New York City’s leaders are waking up to the latest problem in the ever-worsening drug crisis: xylazine, a sedative spreading like wildfire through the country.

The Adams administration caught heat over the weekend for a new Health Department ad campaign warning residents about the drug, sometimes called “tranq,” which is now cut into much of the city’s fentanyl. The literature tells users to get their drugs tested for xylazine by one of several nonprofits and encourages them to avoid using xylazine-tainted drugs, “especially alone or in a place where it might be dangerous to be unconscious for a long time.” The advertising encourages those with potentially tainted drugs to take them to one of the city’s controversial supervised-consumption sites.

Staten Island representative Nicole Malliotakis echoed many critics of the administration’s approach when she slammed it as “enabling drug use and addiction, by operating injection centers and vending machines with free drug paraphernalia.” This is a reasonable criticism; an even more trenchant one is that the city’s approach is totally inadequate to the problem it faces.

Like basically everywhere else in the United States, New York is experiencing a deadly drug crisis, of unprecedented proportions. Provisional data reported to the CDC indicate nearly 2,900 overdose deaths in the five boroughs last year—a 10 percent increase over 2021, and a nearly 90 percent rise over 2019. The lion’s share of those deaths were driven by synthetic opioids like fentanyl, which has not only replaced heroin on the streets of major metros but also entered into the supply of other drugs.

Xylazine is the latest step in the drug market’s evolution. A commonly used horse tranquilizer currently not on the schedule of controlled substances, the drug seeped into the northeastern U.S. drug supply over the past five years and is now spreading elsewhere. It is commonly added to fentanyl, with the combination sometimes called “sleep cut” or “tranq dope.” The addition of xylazine extends fentanyl’s unusually short high but brings with it deep sedation and added risk of poisoning. In New York City, xylazine-involved deaths rose 36 percent in the first ten months of 2022, according to the Office of the Special Narcotics Prosecutor and the New York Post. When it doesn’t kill, xylazine still does severe damage, giving its users necrotic, unhealing wounds.

The Health Department’s response—encouraging people to use more “safely” and to patronize its supervised-consumption sites—is part of a broader “harm reduction” strategy that’s been at the forefront of the city’s response to drugs since the de Blasio administration. Fears about xylazine also came up at the city’s rollout of a “harm reduction” vending machine, which dispenses pipes, test strips, Narcan, and other “safe use” paraphernalia.
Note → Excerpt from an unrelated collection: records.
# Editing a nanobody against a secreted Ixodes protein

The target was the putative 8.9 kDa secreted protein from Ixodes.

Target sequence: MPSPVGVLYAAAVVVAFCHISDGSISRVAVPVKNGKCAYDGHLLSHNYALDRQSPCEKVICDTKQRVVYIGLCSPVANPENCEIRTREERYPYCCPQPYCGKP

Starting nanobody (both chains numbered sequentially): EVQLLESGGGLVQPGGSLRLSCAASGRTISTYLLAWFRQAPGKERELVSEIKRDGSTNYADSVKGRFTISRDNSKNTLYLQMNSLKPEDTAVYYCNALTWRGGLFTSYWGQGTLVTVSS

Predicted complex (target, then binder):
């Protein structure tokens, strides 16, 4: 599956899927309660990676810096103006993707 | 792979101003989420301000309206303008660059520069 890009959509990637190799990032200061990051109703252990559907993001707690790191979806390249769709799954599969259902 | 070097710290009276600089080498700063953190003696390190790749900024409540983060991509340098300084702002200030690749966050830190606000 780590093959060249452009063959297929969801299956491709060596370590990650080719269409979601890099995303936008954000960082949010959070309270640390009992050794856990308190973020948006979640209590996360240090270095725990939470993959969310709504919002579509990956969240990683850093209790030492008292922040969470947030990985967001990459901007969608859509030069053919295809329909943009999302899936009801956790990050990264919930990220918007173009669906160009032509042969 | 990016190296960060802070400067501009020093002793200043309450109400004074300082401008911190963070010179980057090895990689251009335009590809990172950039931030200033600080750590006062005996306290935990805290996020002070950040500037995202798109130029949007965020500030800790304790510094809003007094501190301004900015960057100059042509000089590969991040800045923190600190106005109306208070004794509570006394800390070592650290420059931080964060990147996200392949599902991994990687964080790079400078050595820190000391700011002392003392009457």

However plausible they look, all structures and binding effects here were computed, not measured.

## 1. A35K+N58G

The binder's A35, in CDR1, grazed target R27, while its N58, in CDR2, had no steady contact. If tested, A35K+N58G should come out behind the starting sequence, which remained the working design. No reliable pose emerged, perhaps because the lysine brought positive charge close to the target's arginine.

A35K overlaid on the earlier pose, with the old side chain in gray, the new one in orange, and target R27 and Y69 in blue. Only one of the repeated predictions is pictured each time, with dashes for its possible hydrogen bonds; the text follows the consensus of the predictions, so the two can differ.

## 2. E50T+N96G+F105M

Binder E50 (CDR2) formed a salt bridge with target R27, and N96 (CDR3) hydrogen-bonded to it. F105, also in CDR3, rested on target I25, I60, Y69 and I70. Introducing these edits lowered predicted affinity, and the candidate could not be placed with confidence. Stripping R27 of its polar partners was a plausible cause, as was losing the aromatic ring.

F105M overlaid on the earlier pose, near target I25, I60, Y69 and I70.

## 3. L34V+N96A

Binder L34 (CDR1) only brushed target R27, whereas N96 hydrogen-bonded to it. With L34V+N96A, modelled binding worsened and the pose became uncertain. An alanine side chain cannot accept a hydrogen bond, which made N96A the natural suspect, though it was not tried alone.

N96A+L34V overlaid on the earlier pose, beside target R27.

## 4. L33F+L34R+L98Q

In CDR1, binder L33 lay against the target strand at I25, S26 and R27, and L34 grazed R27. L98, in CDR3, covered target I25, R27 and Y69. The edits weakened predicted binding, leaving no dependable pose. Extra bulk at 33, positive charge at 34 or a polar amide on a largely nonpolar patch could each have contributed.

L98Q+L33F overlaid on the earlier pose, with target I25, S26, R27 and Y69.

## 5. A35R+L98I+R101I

Paradoxically, the emergence of xylazine means such strategies are about to become even less effective. One of the saving graces of New York’s crisis is that it has been, to this point, driven primarily by opioids, overdoses from which can be reversed by the administration of naloxone. But with the spread of a non-opioid sedative into the drug supply, the city finds itself in the same position as areas struggling with the methamphetamine crisis, that is with no readily available antidote to the poison. The products in the harm-reduction vending machine appear similarly ineffectual. What good does it do to hand out crack pipes? (The common answer—that it prevents disease transmission—is almost laughably unscientific.) Certainly, people can go to one of the city’s supervised-consumption sites, but that just means that someone will be around when they overdose, not that they are less likely to overdose from ever more potent drugs.

What is needed, as I argued in a recent National Affairs essay, is not to make using safer but to get people to stop using. Doing that means, first and foremost, treatment for the thousands of New Yorkers whose compulsive use puts them at serious risk for overdose. That care needs to be evidence-based and medication-assisted. Newer, long-acting injectable or subcutaneous applications promise to facilitate treatment adherence among those who struggle to make regular visits to a methadone clinic or take a daily dose of suboxone.
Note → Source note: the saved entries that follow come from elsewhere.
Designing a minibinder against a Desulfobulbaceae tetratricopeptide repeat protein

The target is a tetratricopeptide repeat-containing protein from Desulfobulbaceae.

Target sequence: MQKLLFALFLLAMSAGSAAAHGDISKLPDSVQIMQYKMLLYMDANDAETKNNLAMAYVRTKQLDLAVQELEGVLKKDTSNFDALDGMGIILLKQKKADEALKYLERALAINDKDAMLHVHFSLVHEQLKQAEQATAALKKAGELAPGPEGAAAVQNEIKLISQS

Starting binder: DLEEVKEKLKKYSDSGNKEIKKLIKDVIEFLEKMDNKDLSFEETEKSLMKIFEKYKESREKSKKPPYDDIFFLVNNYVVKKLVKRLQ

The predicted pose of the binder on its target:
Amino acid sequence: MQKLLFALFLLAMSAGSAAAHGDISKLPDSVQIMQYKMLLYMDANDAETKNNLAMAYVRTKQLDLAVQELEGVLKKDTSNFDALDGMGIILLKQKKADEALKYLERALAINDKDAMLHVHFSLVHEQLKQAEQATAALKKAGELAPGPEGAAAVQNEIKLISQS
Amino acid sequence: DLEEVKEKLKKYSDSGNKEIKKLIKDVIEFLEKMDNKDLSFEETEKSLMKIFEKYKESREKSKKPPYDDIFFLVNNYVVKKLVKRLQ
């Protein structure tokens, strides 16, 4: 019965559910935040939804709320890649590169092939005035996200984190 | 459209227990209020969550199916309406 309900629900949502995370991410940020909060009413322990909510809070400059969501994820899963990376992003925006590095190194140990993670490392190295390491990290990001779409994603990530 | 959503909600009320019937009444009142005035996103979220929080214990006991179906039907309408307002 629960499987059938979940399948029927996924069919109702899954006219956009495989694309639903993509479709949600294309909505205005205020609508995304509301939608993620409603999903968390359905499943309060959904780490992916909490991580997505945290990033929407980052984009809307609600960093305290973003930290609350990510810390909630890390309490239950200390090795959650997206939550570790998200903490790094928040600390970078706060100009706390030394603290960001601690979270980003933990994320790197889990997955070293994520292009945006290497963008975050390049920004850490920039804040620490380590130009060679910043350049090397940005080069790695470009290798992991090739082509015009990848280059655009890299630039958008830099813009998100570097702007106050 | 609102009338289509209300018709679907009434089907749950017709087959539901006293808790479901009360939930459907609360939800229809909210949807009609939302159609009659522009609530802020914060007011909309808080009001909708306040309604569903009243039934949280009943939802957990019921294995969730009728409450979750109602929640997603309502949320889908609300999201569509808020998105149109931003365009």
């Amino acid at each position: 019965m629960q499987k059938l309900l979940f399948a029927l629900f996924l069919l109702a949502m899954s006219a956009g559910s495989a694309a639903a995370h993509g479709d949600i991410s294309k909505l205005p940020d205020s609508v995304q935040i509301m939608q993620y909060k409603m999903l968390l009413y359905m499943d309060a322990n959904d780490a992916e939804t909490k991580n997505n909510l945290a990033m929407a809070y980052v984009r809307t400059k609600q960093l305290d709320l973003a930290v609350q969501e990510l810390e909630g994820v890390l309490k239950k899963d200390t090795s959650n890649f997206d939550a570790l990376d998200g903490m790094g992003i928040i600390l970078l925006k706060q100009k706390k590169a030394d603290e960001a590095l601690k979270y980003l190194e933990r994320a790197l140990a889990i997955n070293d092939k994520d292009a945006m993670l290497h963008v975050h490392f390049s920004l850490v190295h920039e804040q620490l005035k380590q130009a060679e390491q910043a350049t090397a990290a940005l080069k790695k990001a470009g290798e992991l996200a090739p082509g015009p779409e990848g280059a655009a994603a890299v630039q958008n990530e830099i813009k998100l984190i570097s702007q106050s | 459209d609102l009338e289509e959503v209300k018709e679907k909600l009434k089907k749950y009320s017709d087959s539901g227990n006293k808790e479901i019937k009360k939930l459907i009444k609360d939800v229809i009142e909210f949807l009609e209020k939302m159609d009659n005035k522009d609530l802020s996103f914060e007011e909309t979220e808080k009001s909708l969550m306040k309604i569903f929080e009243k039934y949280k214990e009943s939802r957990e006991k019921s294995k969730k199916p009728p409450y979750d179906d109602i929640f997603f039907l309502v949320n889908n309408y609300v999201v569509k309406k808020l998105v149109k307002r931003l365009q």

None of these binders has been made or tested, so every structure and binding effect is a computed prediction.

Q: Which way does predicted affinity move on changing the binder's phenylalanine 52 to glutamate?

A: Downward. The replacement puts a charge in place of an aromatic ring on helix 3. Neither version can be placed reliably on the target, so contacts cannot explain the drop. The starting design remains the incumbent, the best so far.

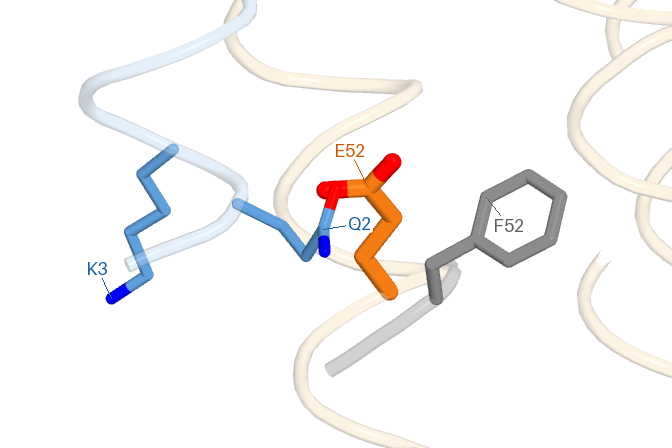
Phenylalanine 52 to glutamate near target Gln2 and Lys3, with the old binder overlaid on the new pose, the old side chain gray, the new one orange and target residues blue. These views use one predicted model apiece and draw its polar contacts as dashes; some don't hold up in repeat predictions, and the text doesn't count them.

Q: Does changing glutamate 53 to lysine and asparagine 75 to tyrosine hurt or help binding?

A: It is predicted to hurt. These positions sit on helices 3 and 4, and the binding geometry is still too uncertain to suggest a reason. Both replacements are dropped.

Mayor Adams, who has shown willingness to compel inpatient and outpatient treatment for seriously mentally ill people, should extend that willingness to those whose non-compliance puts them at imminent risk of overdose death. That will require more patient beds and more coordination across courts and the city’s public-service providers. It will also require the mayor to argue forcefully that the poisoning crisis justifies compelling people to help themselves.
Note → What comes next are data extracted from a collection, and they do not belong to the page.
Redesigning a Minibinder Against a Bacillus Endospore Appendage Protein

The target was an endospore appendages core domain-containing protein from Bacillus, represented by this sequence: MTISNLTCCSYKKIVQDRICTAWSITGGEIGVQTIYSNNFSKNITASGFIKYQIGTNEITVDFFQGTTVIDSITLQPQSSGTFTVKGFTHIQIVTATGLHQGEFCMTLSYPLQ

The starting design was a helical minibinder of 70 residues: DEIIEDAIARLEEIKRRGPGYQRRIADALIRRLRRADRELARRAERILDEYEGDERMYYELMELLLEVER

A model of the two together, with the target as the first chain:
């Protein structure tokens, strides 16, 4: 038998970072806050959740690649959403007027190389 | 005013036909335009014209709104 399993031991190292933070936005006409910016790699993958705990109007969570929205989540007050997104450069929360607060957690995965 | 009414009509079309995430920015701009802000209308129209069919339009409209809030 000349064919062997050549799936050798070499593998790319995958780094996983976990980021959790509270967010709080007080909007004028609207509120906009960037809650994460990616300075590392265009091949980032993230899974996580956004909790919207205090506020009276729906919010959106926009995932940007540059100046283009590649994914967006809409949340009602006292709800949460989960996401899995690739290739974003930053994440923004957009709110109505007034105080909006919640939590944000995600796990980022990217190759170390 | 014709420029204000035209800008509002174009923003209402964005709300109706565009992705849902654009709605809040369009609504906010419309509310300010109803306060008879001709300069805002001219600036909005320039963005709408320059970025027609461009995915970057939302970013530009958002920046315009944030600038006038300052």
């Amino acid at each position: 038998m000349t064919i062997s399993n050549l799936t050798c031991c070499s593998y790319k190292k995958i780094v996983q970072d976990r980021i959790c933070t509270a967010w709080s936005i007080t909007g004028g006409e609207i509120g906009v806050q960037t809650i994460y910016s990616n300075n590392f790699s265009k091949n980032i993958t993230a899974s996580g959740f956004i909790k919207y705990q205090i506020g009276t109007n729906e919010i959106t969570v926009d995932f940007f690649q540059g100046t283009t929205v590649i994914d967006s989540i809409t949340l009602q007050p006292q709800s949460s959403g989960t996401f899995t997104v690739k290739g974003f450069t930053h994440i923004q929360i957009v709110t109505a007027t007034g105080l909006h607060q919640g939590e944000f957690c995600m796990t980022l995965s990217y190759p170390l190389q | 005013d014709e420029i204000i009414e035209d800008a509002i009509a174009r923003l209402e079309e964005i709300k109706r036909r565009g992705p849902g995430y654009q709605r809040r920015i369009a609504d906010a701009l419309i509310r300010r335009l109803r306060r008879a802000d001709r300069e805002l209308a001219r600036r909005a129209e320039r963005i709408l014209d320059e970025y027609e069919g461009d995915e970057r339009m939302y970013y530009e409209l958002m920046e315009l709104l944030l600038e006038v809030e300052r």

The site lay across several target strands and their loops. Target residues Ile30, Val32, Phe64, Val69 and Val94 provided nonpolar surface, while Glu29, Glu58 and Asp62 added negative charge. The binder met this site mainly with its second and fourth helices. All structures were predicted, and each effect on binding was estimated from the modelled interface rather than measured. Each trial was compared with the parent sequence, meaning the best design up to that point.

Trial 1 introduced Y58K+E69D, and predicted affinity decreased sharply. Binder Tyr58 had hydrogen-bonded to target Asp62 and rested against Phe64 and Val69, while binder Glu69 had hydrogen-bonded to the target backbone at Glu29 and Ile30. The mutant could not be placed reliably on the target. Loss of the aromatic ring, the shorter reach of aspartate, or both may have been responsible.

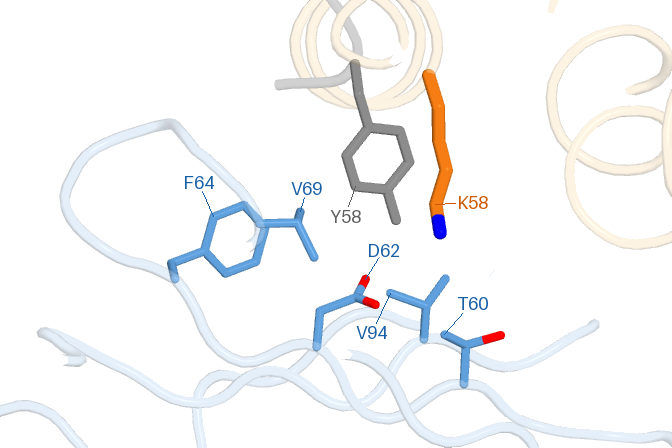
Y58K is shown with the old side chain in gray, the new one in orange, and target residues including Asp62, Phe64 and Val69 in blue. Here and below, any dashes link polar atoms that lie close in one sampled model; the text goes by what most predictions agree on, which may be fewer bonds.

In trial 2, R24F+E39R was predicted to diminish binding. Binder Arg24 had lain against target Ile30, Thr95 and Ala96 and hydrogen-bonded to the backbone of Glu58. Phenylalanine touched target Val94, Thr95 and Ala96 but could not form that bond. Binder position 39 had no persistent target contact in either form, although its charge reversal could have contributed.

Though these interventions should prioritize New Yorkers with the most active and harmful addictions, casual users are at risk, too, unaware that their weekend fun can now be deadly. The city has focused its public messaging on “safer use,” but New Yorkers need to understand that drug use is simply much more dangerous than before. Critics of prevention programming often cite the Just Say No campaigns of the 1980s, with their exaggerated messages about the dangers of marijuana. But it is no exaggeration to say that a single dose can now kill. If the average New Yorker understood this, he might be a little less eager to get high next Saturday night.

Prevention and treatment policies require real investment and substantial political effort to accomplish. It is far easier to hand out naloxone and crack pipes, but as the drug crisis continues to evolve, such stop-gap measures will do little to abate the ever-rising tide of death.